Tennant: Auf einer tieferen Ebene erkunden wir in dem Song, warum dieses Phänomen namens Schlager überhaupt entstehen konnte. Meine These ist, dass die Deutschen nach dem Zweiten Weltkrieg nur noch nach vorne und nicht zurückschauen wollten. Diese Musik ist quasi der Soundtrack zum Wirtschaftswunder und dem damaligen deutschen Aufbruch.

Erlauben Sie sich auf „Nonetheless“ mehr Rückschau und Wehmut als sonst?

Tennant: Vielleicht ein wenig. Diese Songs kommen von zwei älteren Herren und reflektieren deren Sicht aufs Leben.
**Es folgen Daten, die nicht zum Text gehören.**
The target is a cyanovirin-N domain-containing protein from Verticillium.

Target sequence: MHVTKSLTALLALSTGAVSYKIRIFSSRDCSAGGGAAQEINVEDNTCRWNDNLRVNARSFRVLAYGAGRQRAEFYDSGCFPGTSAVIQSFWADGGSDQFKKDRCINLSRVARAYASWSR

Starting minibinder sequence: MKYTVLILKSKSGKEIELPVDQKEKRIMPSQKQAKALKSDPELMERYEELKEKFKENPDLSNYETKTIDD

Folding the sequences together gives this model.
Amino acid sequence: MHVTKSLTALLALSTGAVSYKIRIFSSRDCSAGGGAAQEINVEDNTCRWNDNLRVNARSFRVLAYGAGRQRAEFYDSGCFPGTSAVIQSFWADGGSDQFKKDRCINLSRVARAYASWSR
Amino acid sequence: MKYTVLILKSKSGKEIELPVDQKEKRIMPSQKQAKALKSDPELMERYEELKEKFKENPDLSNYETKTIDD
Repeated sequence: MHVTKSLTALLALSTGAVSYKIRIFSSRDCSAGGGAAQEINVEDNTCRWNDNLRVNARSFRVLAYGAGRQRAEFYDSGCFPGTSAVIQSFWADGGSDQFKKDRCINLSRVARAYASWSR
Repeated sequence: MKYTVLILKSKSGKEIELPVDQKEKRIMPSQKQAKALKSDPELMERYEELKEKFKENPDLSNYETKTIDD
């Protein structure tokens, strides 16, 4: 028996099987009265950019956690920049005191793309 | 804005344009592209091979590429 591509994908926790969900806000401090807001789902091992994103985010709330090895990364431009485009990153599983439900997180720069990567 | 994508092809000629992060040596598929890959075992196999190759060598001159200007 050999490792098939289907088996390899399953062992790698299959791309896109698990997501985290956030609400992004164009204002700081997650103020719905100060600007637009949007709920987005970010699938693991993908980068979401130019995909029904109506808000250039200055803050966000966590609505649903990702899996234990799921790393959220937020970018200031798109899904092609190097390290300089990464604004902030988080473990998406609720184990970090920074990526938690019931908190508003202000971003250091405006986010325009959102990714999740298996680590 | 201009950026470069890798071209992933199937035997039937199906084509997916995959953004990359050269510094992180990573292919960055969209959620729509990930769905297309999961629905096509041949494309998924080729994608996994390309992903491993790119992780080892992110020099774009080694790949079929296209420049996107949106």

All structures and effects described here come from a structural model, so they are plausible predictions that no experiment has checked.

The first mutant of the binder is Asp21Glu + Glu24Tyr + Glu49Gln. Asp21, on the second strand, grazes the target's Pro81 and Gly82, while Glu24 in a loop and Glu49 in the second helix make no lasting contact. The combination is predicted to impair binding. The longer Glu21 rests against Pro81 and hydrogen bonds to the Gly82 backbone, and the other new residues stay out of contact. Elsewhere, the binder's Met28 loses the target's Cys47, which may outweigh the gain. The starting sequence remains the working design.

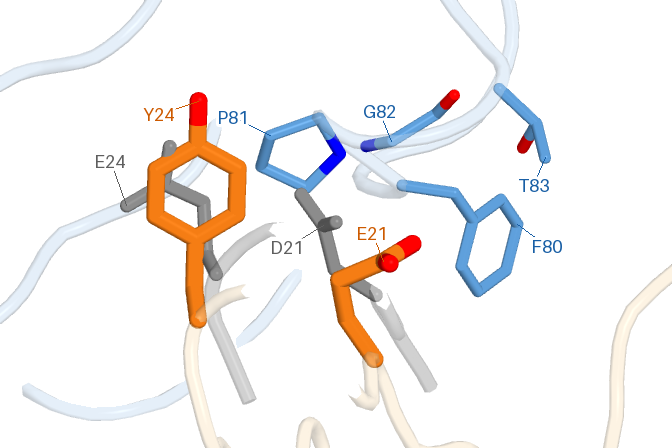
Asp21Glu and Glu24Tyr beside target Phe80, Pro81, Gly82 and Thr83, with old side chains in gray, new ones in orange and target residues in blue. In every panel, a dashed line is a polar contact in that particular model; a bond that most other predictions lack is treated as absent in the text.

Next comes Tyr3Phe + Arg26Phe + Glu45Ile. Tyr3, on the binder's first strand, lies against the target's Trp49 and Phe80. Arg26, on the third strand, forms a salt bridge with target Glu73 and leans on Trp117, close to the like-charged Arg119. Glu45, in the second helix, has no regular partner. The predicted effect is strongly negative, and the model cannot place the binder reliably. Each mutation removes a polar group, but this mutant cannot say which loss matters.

Gedanken wie „War dein Leben gut?“ oder „Hat dir was gefehlt?“ schleichen sich heute sicherlich öfter ein als vor zwanzig oder dreißig Jahren.

Interessieren Sie sich noch für neue Musik?

Tennant: Doch. Mein Auto ist Baujahr 2000, also alt genug, um einen CD-Player zu haben. Ich kaufe mir gern CDs und höre sie dann dort. Ich will zum Beispiel Bescheid wissen, wie die neuen Alben von Taylor Swift oder Dua Lipa klingen, ich mag auch Bands wie The National oder The 1975, gerade erst habe ich das Box-Set von Joni Mitchell komplett im Auto durchgehört, großartig. Ich höre aber auch sehr gern Klassik, am liebsten Stravinsky oder Mahler.

Lowe: In meinem Auto habe ich sogar noch einen Kassettenspieler. Das ist aus den frühen oder mittleren Neunzigern. Ich will es so lange fahren, wie ich lebe.

In der Rockmusik kommen viele erfolgreiche Musiker aus Ihrer Generation. Pop war lange was für junge Leute, aber auch das ändert sich. Spielt das Alter in der Popmusik noch eine Rolle?

Tennant: Ich denke nein. Pop ist sehr gut darin zu akzeptieren, wer du bist. Ich finde es wichtig und richtig, dass die Altersdiskriminierung in der Musik insgesamt stark nachgelassen hat. Die Rolling Stones und Paul McCartney sind 80 und erfolgreich wie eh und je. Wir bewegen uns auf der Bühne glücklicherweise sehr viel weniger als Mick Jagger, aber auch uns hält dieses Leben jung und munter.